Yaşar Kemal, bu yapıtında da "toplumsal meseleleri ancak toplumsal bir gücün halledebileceğini de çok ustaca sezdir"miştir. Oktay Akbal'ın bu roman yayınlandıktan sonra: "Yarına kalıcı niteliklerden gereği gibi yararlanmasını bilirse sağlam bir yapıt kurabilecek yazarların içinde, Yaşar Kemal başta gelenlerden" derken; Fethi Naci'de 1955'te kaleme aldığı değerlendirmesinde Teneke hakkında "Kuruluş halindeki milli edebiyatımızın nefis bir örneği; edebiyatımızda gerçekçiliğin alması gereken yönü gösteren, son yılların en önemli hikayesi, bence."yargısını dile getirmiştir.
Romanın sonuna doğru ise, Mehmed Ali'nin kendisini uğurlamaya gelmesi üzerine kaymakam, anlar ki kavga sona ermemiştir, sürüp gitmektedir. Bunun üzerine neşesine yeniden kavuşur. Sonuç olarak aydınla köylünün tanışıp kaynaştığı bir romandır.

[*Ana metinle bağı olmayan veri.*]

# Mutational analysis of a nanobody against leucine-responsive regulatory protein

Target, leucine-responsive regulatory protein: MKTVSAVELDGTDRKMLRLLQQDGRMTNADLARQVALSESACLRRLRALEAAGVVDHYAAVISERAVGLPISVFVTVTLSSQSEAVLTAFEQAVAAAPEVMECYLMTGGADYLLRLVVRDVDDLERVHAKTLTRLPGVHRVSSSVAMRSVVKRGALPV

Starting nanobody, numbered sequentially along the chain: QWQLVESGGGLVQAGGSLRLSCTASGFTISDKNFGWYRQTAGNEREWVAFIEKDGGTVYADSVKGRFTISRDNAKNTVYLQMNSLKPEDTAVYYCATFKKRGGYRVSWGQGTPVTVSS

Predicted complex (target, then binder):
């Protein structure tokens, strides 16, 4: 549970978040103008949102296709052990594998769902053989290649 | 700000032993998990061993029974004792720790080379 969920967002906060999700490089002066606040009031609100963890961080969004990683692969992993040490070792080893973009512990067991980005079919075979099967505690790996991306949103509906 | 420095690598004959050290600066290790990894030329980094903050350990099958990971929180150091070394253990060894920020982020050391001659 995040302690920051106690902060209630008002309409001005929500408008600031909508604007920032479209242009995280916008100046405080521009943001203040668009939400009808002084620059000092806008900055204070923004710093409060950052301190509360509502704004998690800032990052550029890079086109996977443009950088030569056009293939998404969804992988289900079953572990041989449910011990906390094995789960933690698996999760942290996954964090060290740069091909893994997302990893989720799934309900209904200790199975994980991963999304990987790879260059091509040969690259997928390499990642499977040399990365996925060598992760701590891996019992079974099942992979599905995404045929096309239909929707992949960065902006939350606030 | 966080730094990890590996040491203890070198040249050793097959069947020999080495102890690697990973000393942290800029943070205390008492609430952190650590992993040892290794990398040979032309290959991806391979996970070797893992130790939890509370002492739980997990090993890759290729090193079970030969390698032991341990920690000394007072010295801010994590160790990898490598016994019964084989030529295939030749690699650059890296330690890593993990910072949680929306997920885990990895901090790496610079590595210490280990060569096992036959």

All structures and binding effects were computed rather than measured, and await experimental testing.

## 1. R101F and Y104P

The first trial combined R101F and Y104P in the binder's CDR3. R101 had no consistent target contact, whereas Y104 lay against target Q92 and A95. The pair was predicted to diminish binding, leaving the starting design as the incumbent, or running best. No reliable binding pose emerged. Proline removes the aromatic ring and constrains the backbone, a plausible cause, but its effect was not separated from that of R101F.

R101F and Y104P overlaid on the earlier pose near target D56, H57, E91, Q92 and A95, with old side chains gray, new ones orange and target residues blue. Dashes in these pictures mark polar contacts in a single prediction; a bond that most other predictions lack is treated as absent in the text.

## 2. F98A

Teneke, 1965'de yazarın kendisi tarafından oyunlaştırılmıştır. 1966'da İlhan İskender Armağanı ile Ankara Sanatseverler Derneği Ödülü'nü kazandırmıştır. Daha sonra Erden Kıral yönetmenliğinde "Kanal" adıyla sinemaya uyarlanmıştır. 1974 ve 1975 yıllarında ise İsveç'te iki kez oynanmıştır.

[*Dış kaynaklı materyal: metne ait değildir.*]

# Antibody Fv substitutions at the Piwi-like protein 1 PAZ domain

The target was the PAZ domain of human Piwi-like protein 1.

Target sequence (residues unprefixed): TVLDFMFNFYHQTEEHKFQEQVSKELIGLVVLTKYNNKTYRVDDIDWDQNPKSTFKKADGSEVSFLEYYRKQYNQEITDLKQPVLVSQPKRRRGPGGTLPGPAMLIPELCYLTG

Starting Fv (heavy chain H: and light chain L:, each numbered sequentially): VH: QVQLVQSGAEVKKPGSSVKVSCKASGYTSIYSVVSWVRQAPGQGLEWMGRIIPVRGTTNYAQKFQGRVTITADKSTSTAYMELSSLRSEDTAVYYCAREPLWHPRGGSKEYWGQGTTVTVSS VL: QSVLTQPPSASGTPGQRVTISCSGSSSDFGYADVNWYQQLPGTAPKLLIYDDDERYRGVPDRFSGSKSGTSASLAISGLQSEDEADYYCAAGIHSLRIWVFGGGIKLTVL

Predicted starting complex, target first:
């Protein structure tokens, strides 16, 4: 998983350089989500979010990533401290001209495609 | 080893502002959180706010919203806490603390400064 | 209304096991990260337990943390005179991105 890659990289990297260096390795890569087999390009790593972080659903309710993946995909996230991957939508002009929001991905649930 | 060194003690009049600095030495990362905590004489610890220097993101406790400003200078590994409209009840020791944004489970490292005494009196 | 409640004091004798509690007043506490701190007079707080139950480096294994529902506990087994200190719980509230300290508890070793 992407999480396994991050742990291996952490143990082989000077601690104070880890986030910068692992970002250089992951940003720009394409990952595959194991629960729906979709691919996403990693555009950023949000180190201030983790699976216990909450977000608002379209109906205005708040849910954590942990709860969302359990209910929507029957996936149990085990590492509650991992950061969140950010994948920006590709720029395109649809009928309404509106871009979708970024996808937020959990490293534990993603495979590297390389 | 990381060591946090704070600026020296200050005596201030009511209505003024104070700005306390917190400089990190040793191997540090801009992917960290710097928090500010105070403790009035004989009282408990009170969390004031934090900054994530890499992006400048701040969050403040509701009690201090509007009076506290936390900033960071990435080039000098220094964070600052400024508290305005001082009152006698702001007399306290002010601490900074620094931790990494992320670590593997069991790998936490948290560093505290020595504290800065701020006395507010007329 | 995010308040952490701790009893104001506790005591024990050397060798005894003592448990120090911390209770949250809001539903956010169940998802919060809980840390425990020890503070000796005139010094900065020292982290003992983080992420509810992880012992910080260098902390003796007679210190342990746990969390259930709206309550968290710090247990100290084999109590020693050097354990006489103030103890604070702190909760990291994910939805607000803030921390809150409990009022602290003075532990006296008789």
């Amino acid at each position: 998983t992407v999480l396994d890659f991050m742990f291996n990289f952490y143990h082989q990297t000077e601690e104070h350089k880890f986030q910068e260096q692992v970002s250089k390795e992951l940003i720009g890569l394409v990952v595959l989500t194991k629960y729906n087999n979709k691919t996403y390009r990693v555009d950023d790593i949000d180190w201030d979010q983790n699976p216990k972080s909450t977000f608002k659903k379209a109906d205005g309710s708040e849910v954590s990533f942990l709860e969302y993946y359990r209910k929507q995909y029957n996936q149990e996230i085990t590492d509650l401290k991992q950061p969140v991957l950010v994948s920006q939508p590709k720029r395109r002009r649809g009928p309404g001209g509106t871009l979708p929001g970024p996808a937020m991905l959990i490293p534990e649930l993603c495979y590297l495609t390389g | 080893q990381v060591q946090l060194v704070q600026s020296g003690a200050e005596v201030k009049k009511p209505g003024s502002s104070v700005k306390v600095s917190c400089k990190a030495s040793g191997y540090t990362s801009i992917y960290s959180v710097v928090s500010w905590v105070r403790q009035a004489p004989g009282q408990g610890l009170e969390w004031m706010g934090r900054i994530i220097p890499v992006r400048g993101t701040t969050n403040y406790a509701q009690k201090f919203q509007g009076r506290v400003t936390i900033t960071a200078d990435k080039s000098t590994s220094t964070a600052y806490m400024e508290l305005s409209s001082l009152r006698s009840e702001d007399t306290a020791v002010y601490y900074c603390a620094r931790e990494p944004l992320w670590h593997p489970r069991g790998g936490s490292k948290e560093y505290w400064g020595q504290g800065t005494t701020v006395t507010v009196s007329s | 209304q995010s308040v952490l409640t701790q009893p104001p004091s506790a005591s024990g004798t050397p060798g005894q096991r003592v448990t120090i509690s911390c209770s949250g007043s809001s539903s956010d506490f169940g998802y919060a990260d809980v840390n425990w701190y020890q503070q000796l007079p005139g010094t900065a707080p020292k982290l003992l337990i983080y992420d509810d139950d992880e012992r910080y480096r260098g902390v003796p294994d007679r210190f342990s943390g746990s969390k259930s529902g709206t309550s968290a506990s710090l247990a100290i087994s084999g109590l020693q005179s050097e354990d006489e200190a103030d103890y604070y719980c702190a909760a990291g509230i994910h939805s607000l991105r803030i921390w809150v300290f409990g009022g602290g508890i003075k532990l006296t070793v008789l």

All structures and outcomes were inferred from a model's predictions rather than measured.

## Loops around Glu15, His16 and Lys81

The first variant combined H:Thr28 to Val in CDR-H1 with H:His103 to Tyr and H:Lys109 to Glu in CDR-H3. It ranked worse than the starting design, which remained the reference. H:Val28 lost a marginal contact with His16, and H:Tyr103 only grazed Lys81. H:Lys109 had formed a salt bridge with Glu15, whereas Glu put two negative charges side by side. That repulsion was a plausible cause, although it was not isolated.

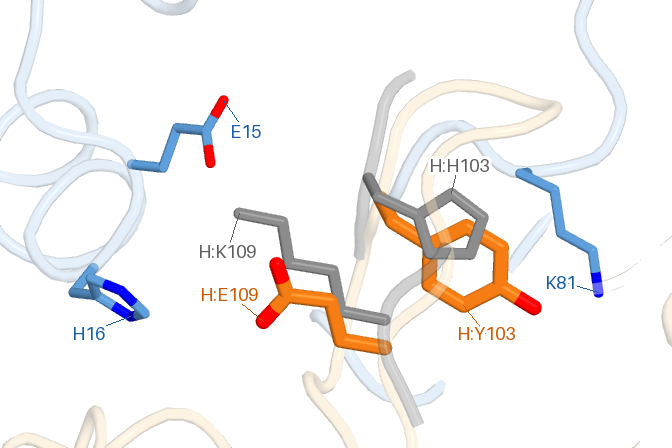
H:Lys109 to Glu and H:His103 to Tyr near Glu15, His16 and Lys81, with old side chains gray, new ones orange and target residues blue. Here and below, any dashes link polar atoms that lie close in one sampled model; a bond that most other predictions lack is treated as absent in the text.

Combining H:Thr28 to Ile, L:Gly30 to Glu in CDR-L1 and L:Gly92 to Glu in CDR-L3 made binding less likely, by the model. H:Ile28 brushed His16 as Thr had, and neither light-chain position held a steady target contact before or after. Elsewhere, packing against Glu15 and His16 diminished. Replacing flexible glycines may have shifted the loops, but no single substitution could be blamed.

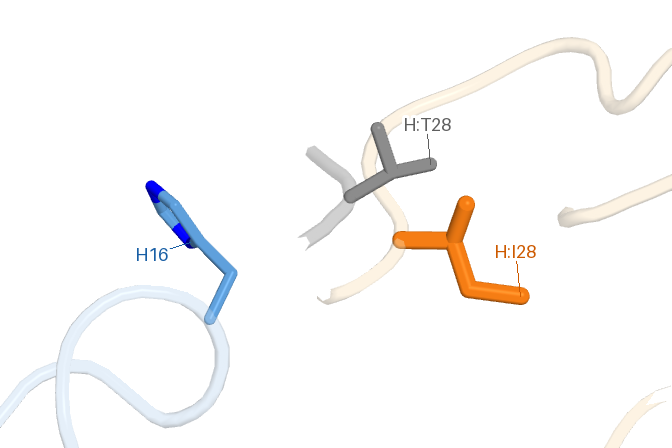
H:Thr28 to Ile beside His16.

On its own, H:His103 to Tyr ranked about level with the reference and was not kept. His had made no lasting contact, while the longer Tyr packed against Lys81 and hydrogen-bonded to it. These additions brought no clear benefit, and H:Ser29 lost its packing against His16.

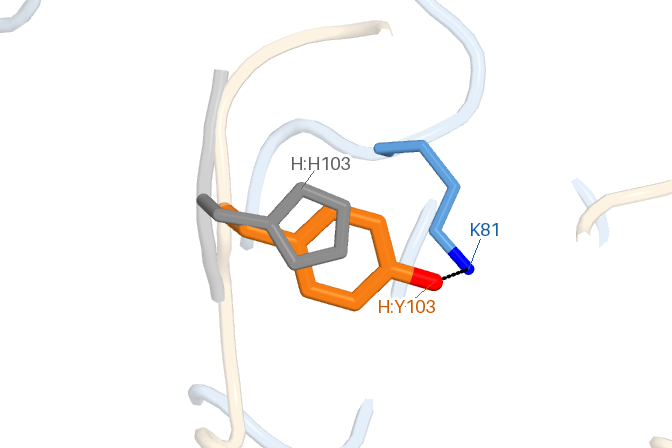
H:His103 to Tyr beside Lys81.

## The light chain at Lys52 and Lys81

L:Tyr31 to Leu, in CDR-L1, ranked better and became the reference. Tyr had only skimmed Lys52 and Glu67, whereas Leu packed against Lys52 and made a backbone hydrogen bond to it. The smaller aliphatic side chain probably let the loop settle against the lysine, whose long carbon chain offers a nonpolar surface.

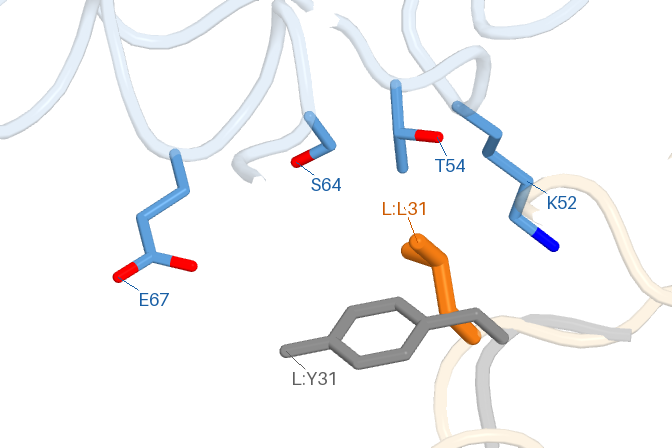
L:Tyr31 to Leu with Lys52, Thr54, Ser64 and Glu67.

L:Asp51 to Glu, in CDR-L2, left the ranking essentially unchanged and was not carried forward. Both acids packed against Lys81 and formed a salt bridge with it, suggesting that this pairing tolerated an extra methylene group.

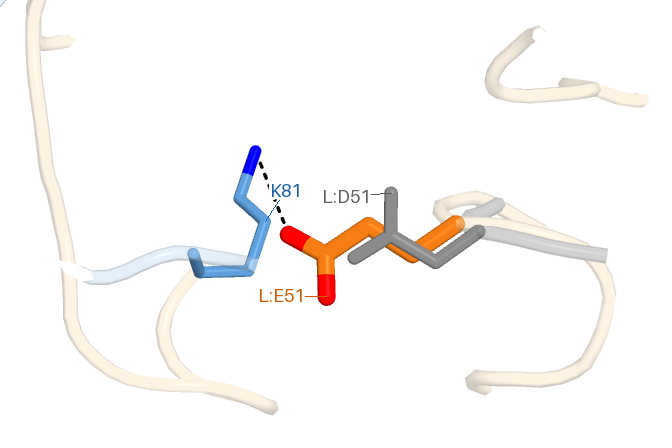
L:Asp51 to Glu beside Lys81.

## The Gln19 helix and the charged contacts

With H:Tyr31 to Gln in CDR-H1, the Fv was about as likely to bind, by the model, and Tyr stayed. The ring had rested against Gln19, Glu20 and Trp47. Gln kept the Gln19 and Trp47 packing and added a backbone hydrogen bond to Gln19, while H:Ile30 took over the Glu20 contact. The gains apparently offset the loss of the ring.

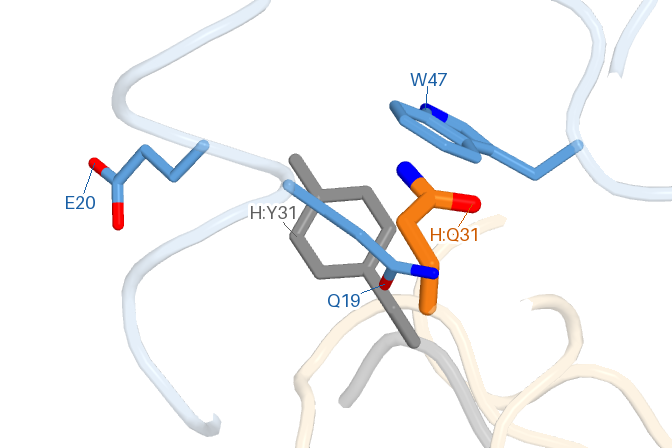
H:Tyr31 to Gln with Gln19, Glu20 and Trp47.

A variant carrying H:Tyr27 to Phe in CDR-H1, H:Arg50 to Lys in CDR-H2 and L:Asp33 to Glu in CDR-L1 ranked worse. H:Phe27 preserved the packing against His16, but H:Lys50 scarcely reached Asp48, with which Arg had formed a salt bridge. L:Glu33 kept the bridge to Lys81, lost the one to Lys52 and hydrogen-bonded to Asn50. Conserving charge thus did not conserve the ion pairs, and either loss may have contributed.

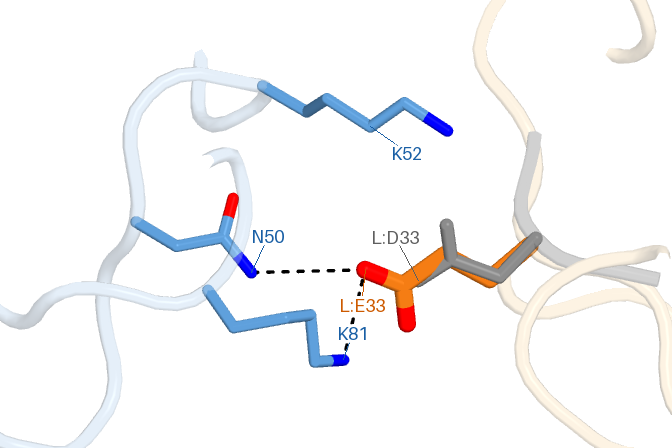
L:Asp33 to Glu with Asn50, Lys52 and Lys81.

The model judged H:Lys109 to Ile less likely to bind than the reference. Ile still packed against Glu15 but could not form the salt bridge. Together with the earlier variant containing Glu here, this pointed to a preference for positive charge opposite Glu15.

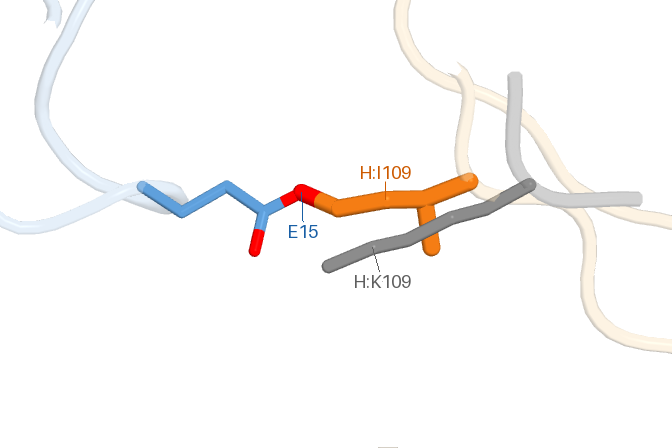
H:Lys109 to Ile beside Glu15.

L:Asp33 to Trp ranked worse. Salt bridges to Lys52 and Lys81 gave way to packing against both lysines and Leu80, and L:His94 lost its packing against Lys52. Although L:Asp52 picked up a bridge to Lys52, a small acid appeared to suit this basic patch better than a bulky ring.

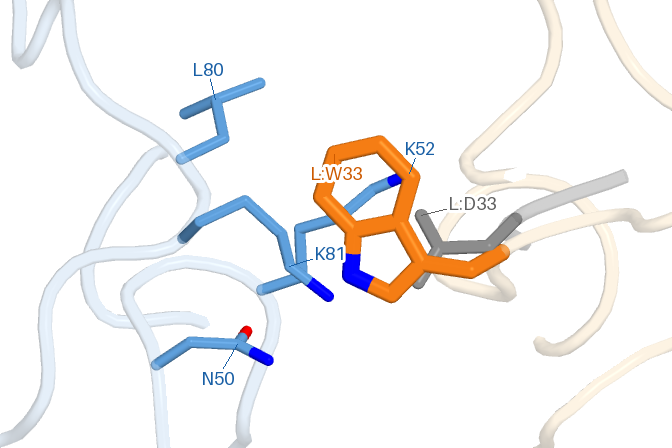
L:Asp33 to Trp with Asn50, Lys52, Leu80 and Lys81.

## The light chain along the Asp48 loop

Yaşar Kemal, Teneke'de konu aldığı temayı daha sonraki çalışmalarından biri olan İnce Memed 4'de ele almış, bu defa da kanunları hiçe sayarak yüzlerce çocuğun ölümüne yol açan Şakir Bey'in karşısına öğretmen Zeki Nejad ile yola devam etmiştir.